* _Instructions for the task_:
The reply must contain exactly the lines below from the one with "Q29L made no" down to the one with "Predicted binding was much", both included, and nothing more; please omit the pictures.

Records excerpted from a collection
☆ ☆ ☆ ☆ ☆ ☆ ☆

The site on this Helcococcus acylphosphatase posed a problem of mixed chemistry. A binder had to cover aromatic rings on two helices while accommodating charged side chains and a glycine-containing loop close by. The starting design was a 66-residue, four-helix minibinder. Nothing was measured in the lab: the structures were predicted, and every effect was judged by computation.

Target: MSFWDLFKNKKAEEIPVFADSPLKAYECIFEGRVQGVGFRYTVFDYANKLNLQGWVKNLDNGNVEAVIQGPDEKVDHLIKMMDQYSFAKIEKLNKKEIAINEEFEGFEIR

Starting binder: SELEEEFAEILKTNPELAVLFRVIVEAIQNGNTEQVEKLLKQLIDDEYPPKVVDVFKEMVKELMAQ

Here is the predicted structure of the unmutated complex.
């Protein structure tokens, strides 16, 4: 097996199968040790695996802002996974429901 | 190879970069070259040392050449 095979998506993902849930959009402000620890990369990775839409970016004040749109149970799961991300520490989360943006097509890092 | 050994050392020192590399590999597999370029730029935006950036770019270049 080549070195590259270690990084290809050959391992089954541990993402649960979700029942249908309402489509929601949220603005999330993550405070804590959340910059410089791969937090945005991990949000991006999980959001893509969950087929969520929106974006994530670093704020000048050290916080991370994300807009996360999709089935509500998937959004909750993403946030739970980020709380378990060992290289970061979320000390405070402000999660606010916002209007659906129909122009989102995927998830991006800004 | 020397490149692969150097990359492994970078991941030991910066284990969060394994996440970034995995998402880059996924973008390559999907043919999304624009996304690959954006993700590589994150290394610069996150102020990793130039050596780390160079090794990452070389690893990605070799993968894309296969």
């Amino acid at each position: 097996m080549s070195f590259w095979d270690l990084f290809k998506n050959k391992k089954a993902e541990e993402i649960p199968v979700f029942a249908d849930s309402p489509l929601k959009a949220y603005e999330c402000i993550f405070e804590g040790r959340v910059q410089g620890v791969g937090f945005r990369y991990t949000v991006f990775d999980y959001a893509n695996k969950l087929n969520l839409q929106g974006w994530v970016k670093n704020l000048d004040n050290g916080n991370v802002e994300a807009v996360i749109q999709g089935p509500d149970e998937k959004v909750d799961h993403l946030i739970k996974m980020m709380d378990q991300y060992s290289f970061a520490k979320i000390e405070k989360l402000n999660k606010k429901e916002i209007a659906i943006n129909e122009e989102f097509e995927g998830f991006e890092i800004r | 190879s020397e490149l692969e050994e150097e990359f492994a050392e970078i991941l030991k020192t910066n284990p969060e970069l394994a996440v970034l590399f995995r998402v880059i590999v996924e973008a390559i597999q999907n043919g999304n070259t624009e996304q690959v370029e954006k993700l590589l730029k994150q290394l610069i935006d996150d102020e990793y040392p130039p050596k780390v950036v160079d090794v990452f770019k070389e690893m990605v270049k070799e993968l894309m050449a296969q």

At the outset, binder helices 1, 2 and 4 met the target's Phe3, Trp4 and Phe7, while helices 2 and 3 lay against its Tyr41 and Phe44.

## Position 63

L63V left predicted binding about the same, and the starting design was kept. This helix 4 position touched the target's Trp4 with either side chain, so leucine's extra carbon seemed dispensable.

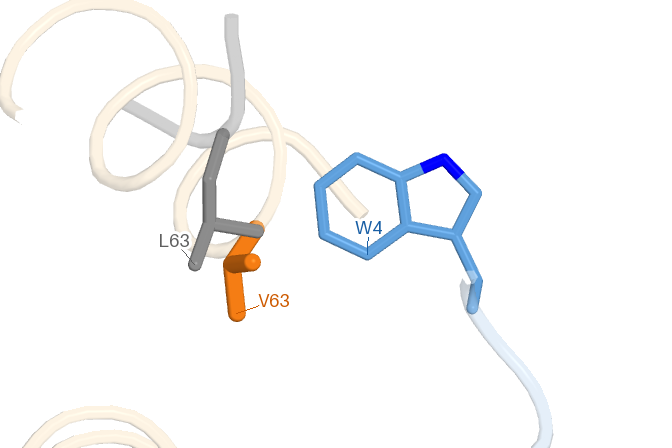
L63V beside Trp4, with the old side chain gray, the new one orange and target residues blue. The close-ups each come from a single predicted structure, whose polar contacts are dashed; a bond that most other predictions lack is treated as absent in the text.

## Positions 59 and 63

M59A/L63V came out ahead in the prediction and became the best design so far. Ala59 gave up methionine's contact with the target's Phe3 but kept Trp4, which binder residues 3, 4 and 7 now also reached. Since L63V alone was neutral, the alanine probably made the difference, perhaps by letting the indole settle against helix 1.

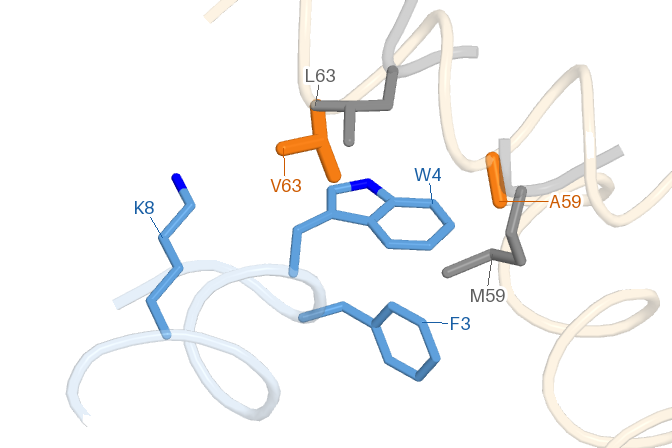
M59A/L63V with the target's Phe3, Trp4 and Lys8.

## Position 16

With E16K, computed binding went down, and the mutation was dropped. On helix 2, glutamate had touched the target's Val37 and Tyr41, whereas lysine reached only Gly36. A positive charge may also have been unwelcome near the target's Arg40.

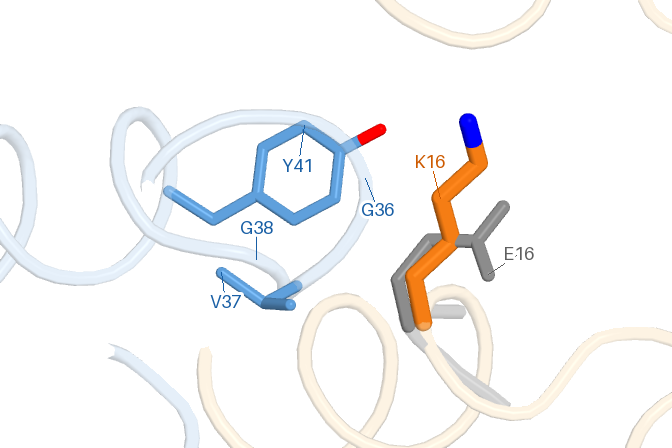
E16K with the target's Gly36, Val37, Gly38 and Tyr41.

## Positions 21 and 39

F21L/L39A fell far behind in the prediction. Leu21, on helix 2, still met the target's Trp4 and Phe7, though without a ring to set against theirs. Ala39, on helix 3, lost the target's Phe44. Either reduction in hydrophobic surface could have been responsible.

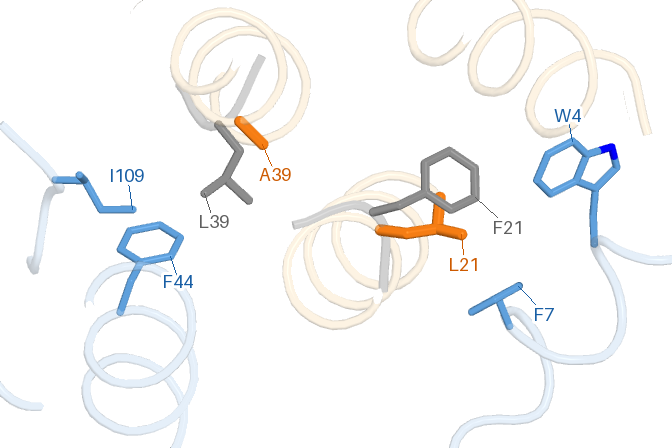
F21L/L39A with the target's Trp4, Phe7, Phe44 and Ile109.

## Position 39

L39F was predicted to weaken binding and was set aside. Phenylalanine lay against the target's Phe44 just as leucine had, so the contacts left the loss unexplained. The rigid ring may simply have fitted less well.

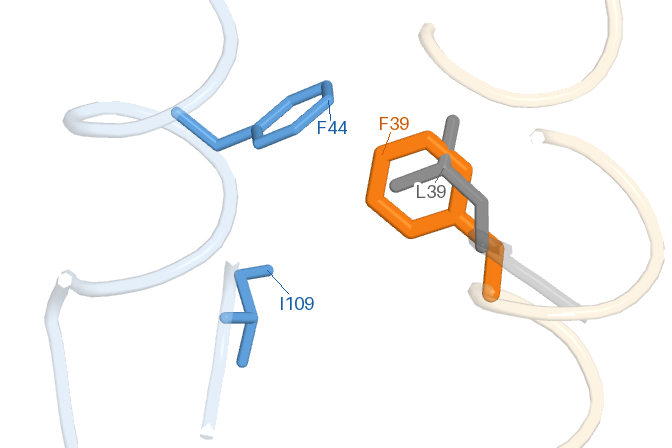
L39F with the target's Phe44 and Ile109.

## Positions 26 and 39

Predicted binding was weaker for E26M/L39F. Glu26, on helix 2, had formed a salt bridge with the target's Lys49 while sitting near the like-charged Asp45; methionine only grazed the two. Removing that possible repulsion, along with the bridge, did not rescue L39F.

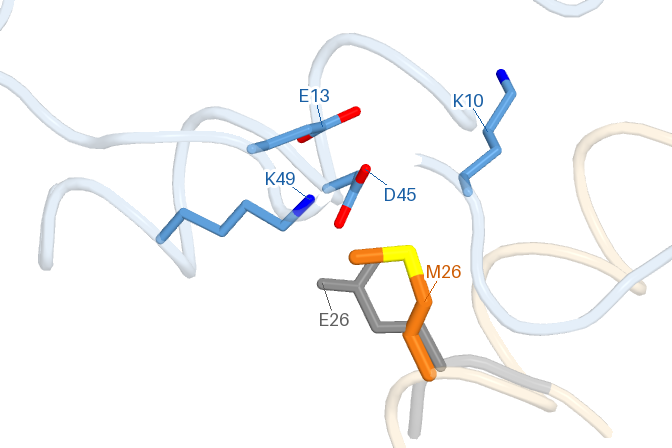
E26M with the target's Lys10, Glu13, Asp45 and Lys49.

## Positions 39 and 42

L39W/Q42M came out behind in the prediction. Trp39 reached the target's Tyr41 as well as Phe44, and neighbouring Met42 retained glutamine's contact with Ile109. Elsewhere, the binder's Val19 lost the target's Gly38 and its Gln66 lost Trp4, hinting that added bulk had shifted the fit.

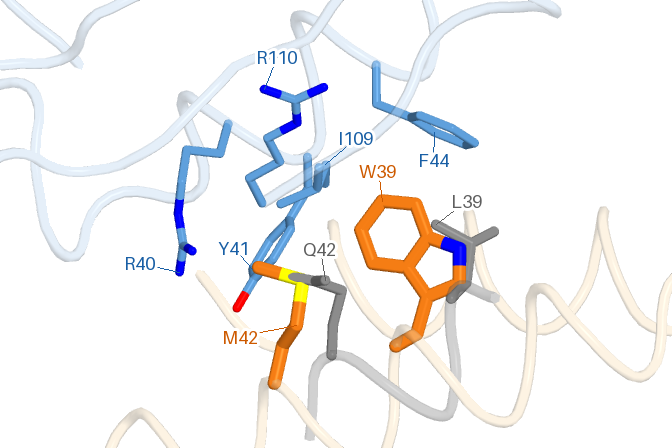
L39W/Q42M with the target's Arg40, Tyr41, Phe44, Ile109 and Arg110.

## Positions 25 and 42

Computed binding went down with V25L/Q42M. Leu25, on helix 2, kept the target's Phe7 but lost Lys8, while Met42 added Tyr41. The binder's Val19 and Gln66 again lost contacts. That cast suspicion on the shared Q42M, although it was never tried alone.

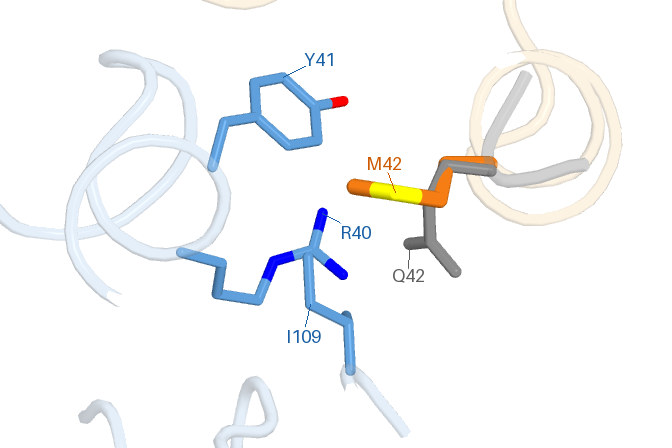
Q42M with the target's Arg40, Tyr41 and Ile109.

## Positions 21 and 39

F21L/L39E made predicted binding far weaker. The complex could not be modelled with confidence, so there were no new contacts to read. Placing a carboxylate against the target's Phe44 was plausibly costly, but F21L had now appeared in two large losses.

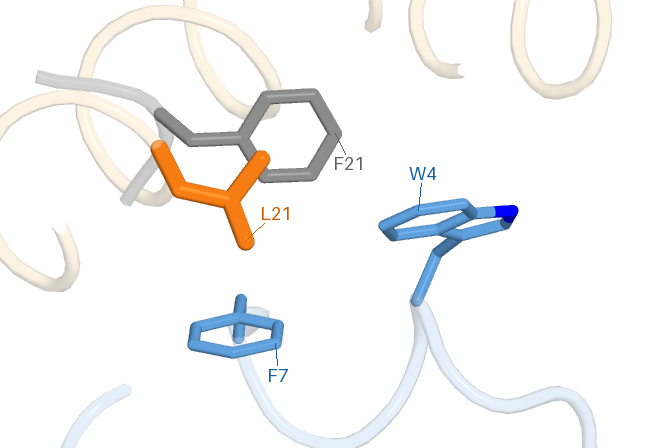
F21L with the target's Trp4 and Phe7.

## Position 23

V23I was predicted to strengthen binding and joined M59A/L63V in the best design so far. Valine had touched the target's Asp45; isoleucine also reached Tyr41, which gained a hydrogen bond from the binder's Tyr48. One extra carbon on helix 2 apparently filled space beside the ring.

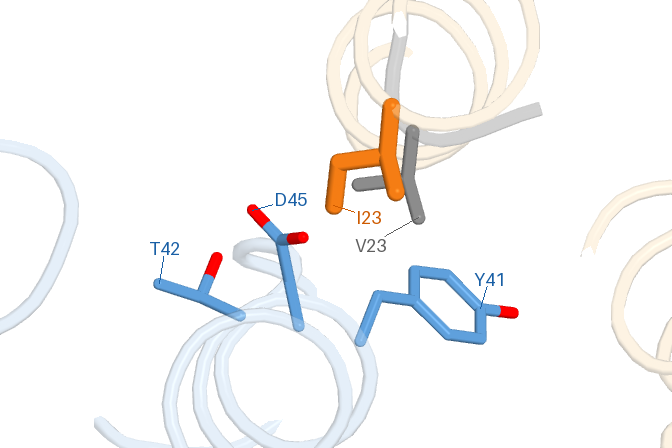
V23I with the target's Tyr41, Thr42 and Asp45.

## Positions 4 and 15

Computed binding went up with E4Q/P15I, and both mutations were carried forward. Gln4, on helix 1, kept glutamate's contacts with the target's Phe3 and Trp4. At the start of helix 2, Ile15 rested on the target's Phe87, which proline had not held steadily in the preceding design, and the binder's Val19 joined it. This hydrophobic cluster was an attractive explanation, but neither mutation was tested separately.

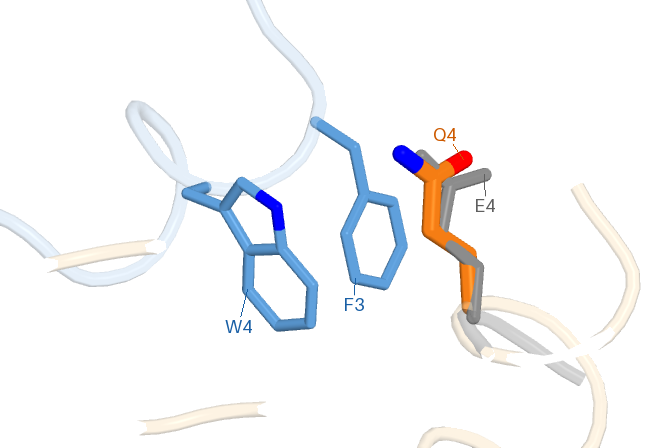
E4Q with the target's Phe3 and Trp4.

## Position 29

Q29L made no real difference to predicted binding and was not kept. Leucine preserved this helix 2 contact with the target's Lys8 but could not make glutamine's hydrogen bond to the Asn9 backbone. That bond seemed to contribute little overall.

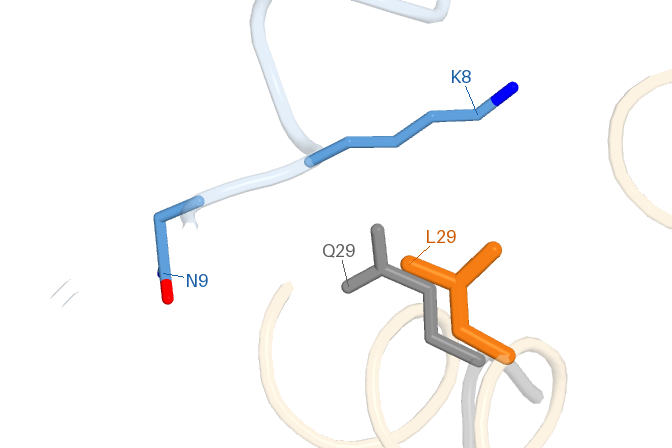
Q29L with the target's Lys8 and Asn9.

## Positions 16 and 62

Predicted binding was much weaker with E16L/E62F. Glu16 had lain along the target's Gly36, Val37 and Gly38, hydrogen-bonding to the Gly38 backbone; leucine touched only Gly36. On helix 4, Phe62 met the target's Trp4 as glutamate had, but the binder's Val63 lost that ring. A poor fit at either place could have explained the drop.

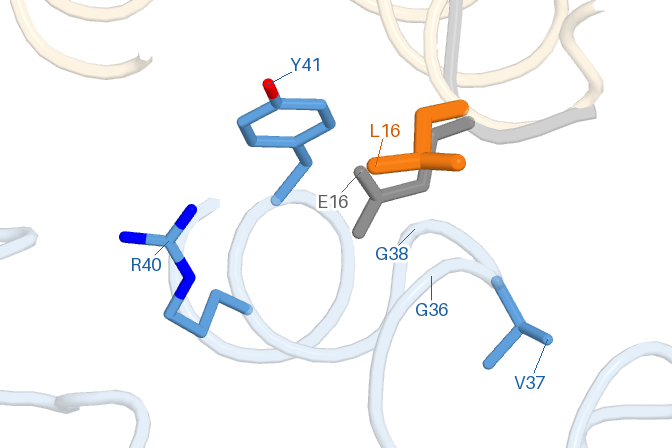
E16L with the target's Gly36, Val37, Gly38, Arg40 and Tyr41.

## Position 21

☆ ☆ ☆ ☆ ☆ ☆ ☆

* _Result for this task_:
Q29L made no real difference to predicted binding and was not kept. Leucine preserved this helix 2 contact with the target's Lys8 but could not make glutamine's hydrogen bond to the Asn9 backbone. That bond seemed to contribute little overall.

Q29L with the target's Lys8 and Asn9.

## Positions 16 and 62

Predicted binding was much weaker with E16L/E62F. Glu16 had lain along the target's Gly36, Val37 and Gly38, hydrogen-bonding to the Gly38 backbone; leucine touched only Gly36. On helix 4, Phe62 met the target's Trp4 as glutamate had, but the binder's Val63 lost that ring. A poor fit at either place could have explained the drop.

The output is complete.